At the garden on Ledge Street, where Valerie grows food for herself, her three children and friends who benefit from her extra produce, there are 24 raised beds, eight of them designed to be accessible by gardeners using wheelchairs.
Further connecting with the surrounding community, children from the Ledge Street Elementary School meet with their gardener neighbors via a short path through woods. The path and wheelchair-accessible picnic tables were built by local Boy Scouts.
Grow Nashua has become a trusted community resource because the small staff and several hundred volunteers get to know the gardeners and their families, strive to hire gardeners for staff positions or match them with local agencies to help strengthen community.
“We have our hands in the dirt” together, Justin said. “It’s not just ‘sign up and see you later.’”
Back at the Ledge Street garden, Valerie said she misses the “big, big, big, big” garden she tended in Burundi and is grateful that Grow Nashua helps provide her with a way to grow her favorite comfort foods and help others.

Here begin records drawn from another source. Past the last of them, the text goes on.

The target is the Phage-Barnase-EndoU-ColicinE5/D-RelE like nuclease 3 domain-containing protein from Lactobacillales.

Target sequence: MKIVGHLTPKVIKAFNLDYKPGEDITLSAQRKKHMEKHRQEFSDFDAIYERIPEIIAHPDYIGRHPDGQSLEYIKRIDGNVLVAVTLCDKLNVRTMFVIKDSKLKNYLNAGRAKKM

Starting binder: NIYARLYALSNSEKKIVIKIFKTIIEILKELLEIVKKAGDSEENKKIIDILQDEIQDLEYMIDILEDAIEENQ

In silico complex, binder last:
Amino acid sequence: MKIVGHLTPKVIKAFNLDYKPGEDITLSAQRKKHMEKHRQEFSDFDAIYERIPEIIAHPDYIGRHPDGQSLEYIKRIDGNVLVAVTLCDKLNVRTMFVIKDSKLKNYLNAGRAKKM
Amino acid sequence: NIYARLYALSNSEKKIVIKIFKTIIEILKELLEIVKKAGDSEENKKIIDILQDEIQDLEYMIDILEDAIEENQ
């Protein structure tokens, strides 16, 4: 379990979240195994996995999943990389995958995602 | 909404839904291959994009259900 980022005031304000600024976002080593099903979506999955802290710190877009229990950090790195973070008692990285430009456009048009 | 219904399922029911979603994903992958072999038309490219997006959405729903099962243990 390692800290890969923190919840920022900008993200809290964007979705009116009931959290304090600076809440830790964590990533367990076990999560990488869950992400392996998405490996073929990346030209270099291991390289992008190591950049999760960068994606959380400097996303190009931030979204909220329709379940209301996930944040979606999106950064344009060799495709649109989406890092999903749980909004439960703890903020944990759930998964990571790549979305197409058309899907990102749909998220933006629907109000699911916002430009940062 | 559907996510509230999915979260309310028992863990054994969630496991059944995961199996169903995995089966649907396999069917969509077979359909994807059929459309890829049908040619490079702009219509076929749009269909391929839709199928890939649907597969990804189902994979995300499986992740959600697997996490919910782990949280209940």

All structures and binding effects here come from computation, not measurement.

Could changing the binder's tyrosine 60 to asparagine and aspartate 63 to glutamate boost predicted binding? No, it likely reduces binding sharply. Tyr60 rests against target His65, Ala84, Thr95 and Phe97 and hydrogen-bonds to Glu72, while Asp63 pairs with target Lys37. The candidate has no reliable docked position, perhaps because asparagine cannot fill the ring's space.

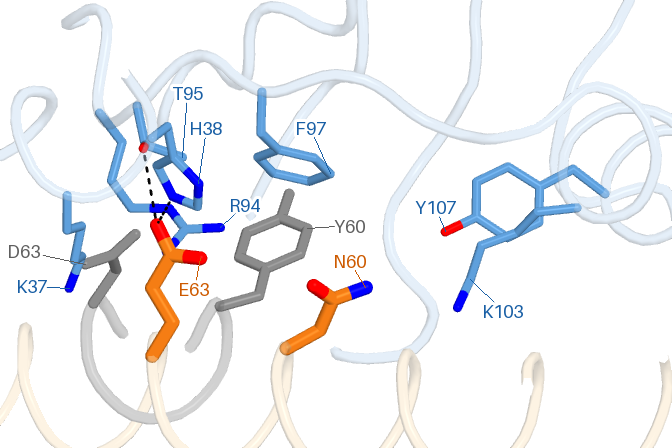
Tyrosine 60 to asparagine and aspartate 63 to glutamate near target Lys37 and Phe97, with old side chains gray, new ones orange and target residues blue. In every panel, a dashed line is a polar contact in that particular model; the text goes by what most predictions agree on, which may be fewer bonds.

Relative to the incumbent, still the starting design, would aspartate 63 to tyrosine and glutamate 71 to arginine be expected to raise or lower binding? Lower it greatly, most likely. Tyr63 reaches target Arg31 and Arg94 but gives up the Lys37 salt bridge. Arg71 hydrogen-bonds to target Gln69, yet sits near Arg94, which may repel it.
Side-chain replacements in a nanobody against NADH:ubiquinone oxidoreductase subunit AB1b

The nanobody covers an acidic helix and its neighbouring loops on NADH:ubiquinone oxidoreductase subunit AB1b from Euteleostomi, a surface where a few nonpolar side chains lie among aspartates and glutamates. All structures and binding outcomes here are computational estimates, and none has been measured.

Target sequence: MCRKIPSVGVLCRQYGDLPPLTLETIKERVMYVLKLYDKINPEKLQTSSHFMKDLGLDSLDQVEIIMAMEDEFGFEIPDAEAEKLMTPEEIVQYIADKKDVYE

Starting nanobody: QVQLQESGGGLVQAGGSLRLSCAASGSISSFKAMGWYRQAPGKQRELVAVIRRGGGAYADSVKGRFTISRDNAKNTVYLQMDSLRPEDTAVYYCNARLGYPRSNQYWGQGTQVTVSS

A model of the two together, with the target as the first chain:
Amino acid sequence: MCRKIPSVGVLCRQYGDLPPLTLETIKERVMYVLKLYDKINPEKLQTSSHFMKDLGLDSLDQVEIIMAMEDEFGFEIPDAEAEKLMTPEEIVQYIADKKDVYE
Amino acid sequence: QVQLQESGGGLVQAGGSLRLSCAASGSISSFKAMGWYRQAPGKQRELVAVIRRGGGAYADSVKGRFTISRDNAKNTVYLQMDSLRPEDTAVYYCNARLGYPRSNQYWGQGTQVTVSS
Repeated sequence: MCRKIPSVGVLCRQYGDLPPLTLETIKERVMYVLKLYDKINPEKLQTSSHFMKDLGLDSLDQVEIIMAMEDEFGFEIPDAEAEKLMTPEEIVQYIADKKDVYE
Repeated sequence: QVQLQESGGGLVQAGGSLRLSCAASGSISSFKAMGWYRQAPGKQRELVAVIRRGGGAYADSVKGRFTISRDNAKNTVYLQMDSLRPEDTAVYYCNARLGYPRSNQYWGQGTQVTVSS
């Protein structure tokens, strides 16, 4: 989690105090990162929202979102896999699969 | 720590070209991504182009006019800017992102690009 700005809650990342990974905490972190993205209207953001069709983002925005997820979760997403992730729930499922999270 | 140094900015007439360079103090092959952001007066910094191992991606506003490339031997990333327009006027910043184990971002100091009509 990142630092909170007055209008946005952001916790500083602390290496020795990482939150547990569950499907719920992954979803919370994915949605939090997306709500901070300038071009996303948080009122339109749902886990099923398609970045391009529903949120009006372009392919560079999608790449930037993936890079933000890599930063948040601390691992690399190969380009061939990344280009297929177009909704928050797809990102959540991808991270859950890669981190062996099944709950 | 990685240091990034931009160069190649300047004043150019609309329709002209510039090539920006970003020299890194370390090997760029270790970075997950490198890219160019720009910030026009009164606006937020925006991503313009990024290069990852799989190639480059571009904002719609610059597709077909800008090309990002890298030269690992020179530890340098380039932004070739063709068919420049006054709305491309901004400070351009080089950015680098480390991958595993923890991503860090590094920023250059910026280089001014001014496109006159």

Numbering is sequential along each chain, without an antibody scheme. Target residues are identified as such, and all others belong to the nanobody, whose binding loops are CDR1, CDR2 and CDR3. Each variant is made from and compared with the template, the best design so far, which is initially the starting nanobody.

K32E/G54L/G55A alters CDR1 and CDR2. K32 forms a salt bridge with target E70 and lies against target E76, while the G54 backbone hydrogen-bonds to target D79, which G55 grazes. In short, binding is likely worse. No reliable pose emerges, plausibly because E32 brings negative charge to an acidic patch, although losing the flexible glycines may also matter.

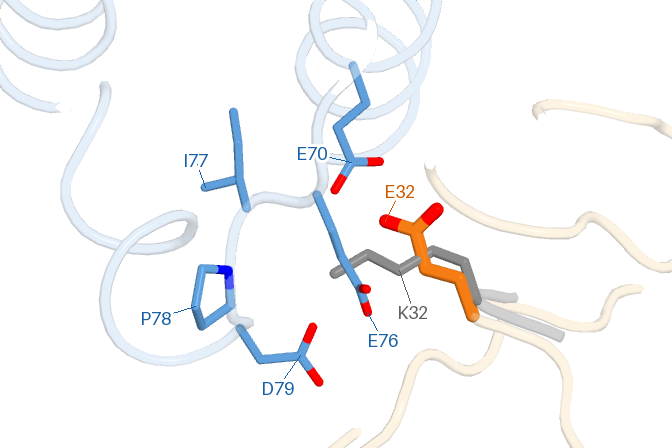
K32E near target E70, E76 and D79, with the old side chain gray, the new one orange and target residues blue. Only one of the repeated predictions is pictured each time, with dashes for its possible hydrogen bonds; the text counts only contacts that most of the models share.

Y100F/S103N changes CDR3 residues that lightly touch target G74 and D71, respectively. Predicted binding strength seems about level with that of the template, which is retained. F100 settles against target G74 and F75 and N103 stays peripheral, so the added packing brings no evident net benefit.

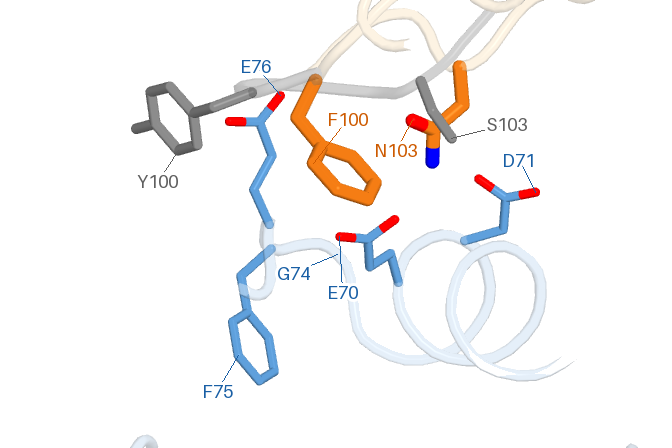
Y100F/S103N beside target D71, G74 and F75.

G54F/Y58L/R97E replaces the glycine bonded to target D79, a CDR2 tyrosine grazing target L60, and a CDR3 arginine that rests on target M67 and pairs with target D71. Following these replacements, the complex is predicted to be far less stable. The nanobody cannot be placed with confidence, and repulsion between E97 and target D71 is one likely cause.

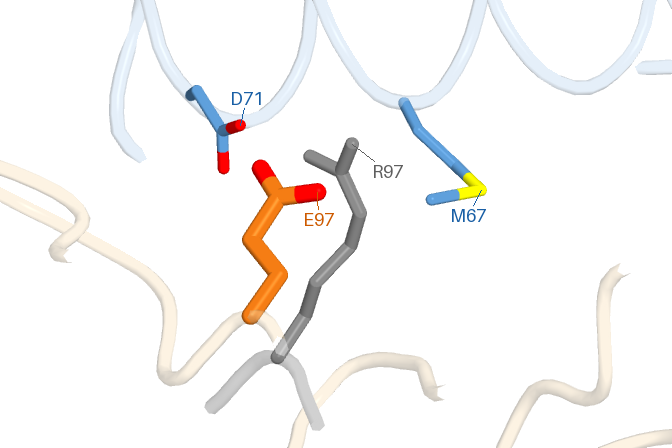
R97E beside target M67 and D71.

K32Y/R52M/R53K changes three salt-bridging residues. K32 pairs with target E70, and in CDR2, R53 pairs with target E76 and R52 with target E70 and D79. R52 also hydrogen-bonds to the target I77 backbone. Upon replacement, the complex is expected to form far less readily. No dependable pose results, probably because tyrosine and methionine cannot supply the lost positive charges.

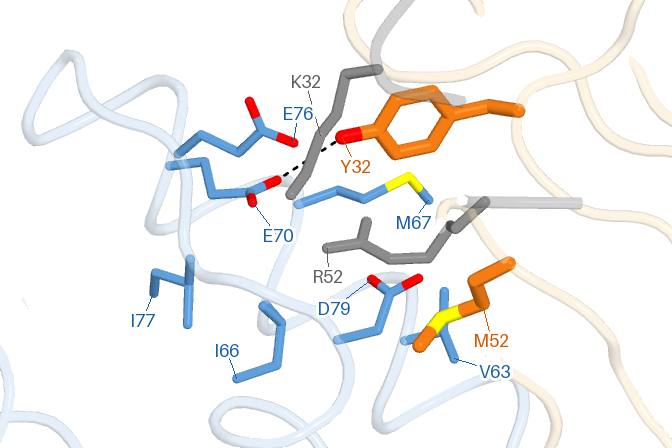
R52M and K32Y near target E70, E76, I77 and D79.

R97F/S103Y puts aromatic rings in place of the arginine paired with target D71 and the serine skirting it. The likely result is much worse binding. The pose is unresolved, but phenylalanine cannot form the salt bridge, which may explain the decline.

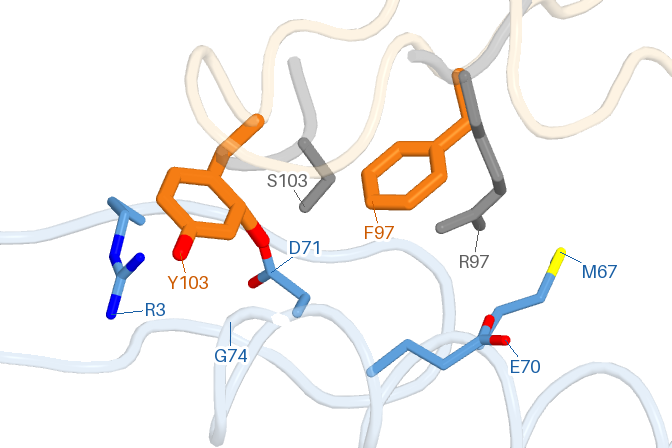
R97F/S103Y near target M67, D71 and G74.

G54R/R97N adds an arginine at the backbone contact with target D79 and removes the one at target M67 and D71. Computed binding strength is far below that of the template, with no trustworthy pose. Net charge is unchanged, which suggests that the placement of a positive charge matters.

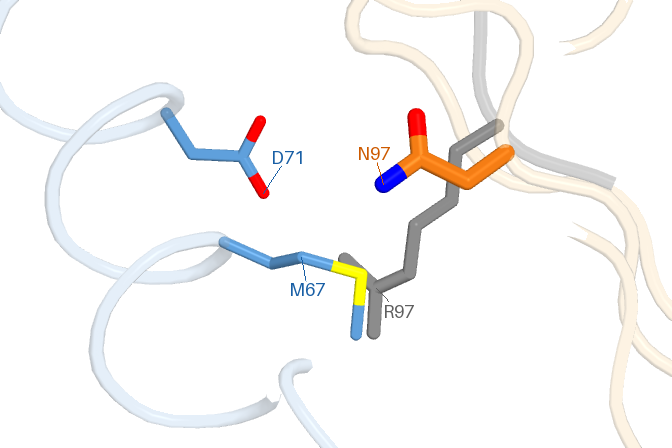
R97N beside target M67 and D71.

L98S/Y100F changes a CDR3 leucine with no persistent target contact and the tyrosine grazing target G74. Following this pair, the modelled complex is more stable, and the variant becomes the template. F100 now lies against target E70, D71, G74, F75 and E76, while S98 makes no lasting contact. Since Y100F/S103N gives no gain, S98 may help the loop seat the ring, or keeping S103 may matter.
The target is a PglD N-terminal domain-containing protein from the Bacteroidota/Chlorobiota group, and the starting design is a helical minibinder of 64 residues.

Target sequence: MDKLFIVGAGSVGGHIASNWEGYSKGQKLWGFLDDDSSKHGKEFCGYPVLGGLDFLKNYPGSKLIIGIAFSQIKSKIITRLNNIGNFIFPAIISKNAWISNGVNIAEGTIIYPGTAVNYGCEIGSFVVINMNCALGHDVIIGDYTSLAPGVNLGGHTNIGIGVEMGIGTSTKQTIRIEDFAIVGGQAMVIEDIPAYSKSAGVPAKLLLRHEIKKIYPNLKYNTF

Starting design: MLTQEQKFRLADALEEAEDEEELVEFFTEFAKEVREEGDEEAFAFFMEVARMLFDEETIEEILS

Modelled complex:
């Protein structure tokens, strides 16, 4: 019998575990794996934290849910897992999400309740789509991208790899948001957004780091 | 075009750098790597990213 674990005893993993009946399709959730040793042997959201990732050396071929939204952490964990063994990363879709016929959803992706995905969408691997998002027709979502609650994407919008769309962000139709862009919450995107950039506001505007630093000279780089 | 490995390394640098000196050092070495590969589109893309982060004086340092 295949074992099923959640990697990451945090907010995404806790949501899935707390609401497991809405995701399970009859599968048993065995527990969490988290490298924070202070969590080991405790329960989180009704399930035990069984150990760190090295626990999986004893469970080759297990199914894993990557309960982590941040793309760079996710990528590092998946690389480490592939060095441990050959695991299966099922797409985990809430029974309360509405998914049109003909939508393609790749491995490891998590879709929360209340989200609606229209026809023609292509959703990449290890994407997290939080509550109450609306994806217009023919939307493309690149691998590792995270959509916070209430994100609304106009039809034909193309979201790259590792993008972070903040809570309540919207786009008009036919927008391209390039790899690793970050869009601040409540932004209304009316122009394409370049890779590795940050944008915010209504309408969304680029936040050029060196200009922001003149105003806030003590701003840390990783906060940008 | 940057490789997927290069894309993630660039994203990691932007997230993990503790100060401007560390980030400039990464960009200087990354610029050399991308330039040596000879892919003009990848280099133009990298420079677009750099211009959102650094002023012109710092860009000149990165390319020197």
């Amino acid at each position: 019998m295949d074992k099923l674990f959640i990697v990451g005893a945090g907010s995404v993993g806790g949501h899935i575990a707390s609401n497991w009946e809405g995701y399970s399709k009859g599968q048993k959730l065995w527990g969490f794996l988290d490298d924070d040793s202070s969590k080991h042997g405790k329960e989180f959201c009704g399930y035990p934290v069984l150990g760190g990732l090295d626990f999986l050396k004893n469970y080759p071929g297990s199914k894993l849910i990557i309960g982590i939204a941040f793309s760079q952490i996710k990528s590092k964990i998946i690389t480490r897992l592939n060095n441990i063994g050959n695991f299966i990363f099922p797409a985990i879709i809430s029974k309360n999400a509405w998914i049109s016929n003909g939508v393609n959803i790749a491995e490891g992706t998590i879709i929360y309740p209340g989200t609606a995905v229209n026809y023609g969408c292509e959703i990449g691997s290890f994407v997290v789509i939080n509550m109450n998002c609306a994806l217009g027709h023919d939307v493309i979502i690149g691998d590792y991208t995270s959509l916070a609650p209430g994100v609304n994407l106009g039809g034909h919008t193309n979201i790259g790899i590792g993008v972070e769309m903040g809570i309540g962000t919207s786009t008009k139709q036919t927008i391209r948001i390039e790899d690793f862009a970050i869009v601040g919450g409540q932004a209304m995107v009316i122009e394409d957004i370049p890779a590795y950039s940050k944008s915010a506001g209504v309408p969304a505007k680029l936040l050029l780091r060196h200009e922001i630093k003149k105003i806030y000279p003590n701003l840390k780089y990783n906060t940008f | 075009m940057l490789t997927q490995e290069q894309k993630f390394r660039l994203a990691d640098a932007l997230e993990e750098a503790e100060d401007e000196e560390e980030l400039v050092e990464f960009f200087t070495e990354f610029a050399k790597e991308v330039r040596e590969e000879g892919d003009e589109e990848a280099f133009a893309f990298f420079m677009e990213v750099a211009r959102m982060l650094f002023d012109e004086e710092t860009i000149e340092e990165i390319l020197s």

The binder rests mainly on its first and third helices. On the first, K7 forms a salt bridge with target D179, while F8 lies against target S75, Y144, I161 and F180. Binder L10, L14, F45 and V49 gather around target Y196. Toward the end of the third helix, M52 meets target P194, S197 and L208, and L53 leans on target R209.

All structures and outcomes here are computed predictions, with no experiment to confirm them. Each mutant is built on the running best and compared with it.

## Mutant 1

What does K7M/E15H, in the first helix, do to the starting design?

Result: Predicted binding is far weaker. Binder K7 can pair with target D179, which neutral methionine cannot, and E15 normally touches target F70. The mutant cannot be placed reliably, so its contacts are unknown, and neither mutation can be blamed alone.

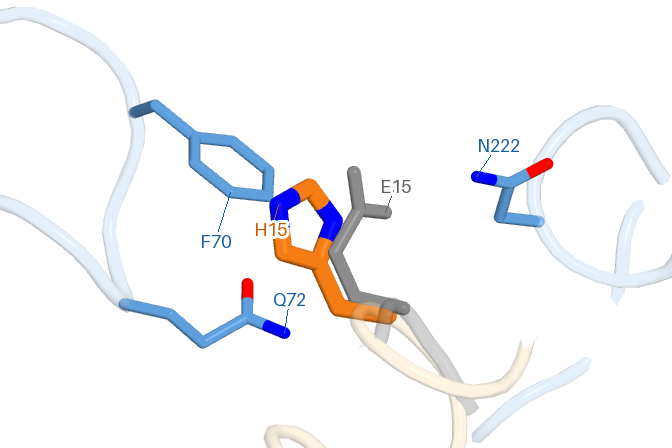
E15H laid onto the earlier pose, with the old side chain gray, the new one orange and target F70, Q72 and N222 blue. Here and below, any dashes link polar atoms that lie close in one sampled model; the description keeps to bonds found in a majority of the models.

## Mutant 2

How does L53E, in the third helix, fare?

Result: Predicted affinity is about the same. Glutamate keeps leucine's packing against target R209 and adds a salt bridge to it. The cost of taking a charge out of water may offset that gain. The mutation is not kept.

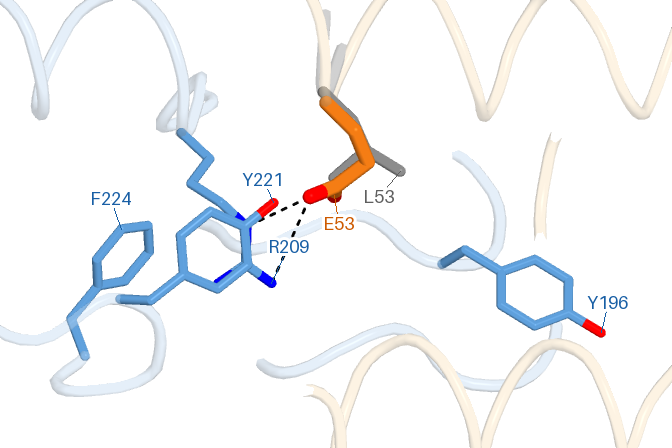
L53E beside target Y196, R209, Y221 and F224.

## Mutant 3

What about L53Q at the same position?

For the second year, Valerie will tend two gardens — Ledge Street for day-to-day meals, and, in collaboration with Grow Nashua partner Legacy Farm, a larger garden where she and a friend grew several hundred pounds of produce last year to sell and share with other families.
“My mother says it makes her happy that what she grows is good enough to show her friends and say ‘Look, you can be doing this too,” Happy said.